**TO DO**
Search the listing for "against" and copy every line where it appears.

**DATA TO PROCESS**

----

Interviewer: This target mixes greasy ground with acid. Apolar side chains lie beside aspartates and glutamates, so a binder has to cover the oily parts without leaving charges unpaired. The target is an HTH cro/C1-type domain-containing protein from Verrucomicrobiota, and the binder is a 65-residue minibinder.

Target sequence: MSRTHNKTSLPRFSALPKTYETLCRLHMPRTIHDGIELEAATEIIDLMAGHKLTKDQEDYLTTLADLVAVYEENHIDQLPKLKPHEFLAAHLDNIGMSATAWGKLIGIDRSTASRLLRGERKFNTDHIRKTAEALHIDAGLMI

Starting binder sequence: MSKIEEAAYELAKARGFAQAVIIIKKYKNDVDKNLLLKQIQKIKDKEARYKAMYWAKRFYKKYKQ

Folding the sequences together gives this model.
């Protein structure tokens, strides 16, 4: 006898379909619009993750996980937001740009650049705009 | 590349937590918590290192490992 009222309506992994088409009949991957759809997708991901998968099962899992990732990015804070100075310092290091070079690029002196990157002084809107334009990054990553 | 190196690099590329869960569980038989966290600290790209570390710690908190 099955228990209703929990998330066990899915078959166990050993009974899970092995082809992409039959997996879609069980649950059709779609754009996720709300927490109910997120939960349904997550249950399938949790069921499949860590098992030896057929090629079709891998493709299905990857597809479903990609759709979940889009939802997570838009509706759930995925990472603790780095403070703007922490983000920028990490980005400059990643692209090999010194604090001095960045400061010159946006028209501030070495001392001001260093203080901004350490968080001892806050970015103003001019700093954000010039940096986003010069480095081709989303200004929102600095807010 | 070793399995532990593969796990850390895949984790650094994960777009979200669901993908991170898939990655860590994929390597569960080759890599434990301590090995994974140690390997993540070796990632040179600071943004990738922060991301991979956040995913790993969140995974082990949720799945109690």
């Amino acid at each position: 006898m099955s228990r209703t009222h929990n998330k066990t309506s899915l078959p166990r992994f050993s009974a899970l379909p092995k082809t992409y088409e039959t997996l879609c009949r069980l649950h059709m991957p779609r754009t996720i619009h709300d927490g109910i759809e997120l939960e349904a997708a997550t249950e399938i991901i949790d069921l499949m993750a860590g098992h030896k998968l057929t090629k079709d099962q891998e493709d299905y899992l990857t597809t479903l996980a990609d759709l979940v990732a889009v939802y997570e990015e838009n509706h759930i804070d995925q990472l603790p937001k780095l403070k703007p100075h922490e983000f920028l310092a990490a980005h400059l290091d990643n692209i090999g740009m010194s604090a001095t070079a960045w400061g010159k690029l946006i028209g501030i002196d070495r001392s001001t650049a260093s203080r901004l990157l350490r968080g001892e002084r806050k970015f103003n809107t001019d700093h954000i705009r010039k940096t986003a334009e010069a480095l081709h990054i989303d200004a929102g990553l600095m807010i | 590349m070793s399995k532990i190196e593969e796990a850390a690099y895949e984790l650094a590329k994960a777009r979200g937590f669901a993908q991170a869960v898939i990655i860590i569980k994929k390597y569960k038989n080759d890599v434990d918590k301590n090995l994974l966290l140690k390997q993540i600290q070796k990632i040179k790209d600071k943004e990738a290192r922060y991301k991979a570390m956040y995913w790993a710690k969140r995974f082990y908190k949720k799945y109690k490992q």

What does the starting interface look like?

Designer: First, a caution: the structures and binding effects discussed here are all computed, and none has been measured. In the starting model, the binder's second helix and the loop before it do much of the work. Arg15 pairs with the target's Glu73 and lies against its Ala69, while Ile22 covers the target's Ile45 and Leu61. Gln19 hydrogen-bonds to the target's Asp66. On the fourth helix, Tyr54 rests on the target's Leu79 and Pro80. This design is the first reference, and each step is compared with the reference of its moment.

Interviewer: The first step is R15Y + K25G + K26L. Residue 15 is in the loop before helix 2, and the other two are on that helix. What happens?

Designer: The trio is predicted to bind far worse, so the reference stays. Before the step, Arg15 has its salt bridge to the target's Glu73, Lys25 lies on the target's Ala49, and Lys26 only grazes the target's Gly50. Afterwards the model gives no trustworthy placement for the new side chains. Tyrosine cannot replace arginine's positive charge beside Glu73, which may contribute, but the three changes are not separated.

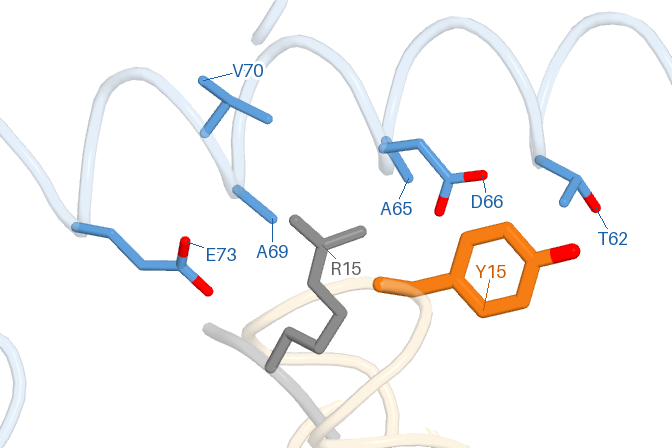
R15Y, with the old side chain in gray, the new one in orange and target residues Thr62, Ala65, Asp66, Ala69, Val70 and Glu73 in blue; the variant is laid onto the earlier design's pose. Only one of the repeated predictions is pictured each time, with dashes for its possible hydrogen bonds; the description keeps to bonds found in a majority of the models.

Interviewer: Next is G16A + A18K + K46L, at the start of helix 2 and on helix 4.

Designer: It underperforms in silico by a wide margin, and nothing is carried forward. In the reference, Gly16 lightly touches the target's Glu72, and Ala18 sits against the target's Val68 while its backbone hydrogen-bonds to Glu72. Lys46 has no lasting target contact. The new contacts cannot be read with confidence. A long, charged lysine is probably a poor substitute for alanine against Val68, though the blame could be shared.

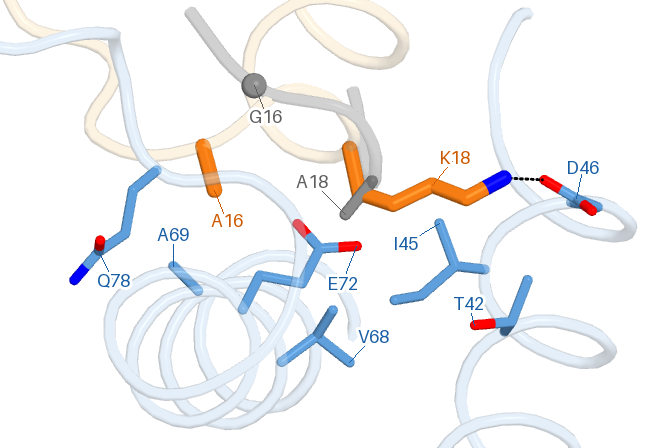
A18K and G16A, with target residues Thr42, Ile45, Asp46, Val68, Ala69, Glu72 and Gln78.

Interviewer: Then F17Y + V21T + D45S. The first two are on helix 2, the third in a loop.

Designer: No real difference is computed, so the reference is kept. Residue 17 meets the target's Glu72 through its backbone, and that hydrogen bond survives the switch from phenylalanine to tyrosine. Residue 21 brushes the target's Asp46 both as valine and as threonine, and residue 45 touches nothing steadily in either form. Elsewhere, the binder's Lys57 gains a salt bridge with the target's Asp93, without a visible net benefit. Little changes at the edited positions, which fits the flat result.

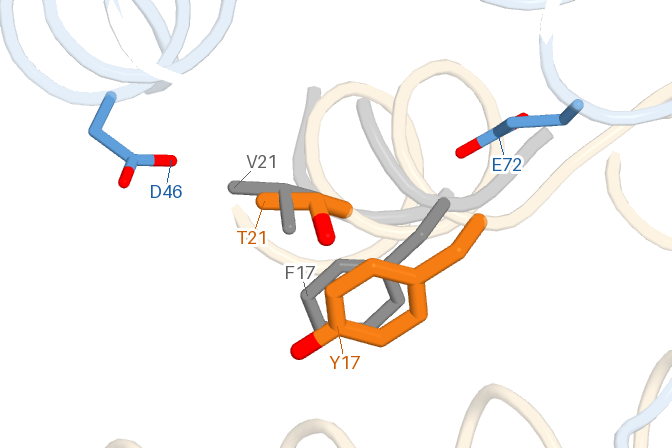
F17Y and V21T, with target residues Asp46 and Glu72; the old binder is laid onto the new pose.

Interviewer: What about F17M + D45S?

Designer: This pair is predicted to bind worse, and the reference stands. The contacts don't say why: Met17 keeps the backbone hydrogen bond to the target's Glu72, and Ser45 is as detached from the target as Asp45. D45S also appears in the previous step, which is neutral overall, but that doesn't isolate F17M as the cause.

----

**TASK RESULT**
Designer: First, a caution: the structures and binding effects discussed here are all computed, and none has been measured. In the starting model, the binder's second helix and the loop before it do much of the work. Arg15 pairs with the target's Glu73 and lies against its Ala69, while Ile22 covers the target's Ile45 and Leu61. Gln19 hydrogen-bonds to the target's Asp66. On the fourth helix, Tyr54 rests on the target's Leu79 and Pro80. This design is the first reference, and each step is compared with the reference of its moment.
Designer: It underperforms in silico by a wide margin, and nothing is carried forward. In the reference, Gly16 lightly touches the target's Glu72, and Ala18 sits against the target's Val68 while its backbone hydrogen-bonds to Glu72. Lys46 has no lasting target contact. The new contacts cannot be read with confidence. A long, charged lysine is probably a poor substitute for alanine against Val68, though the blame could be shared.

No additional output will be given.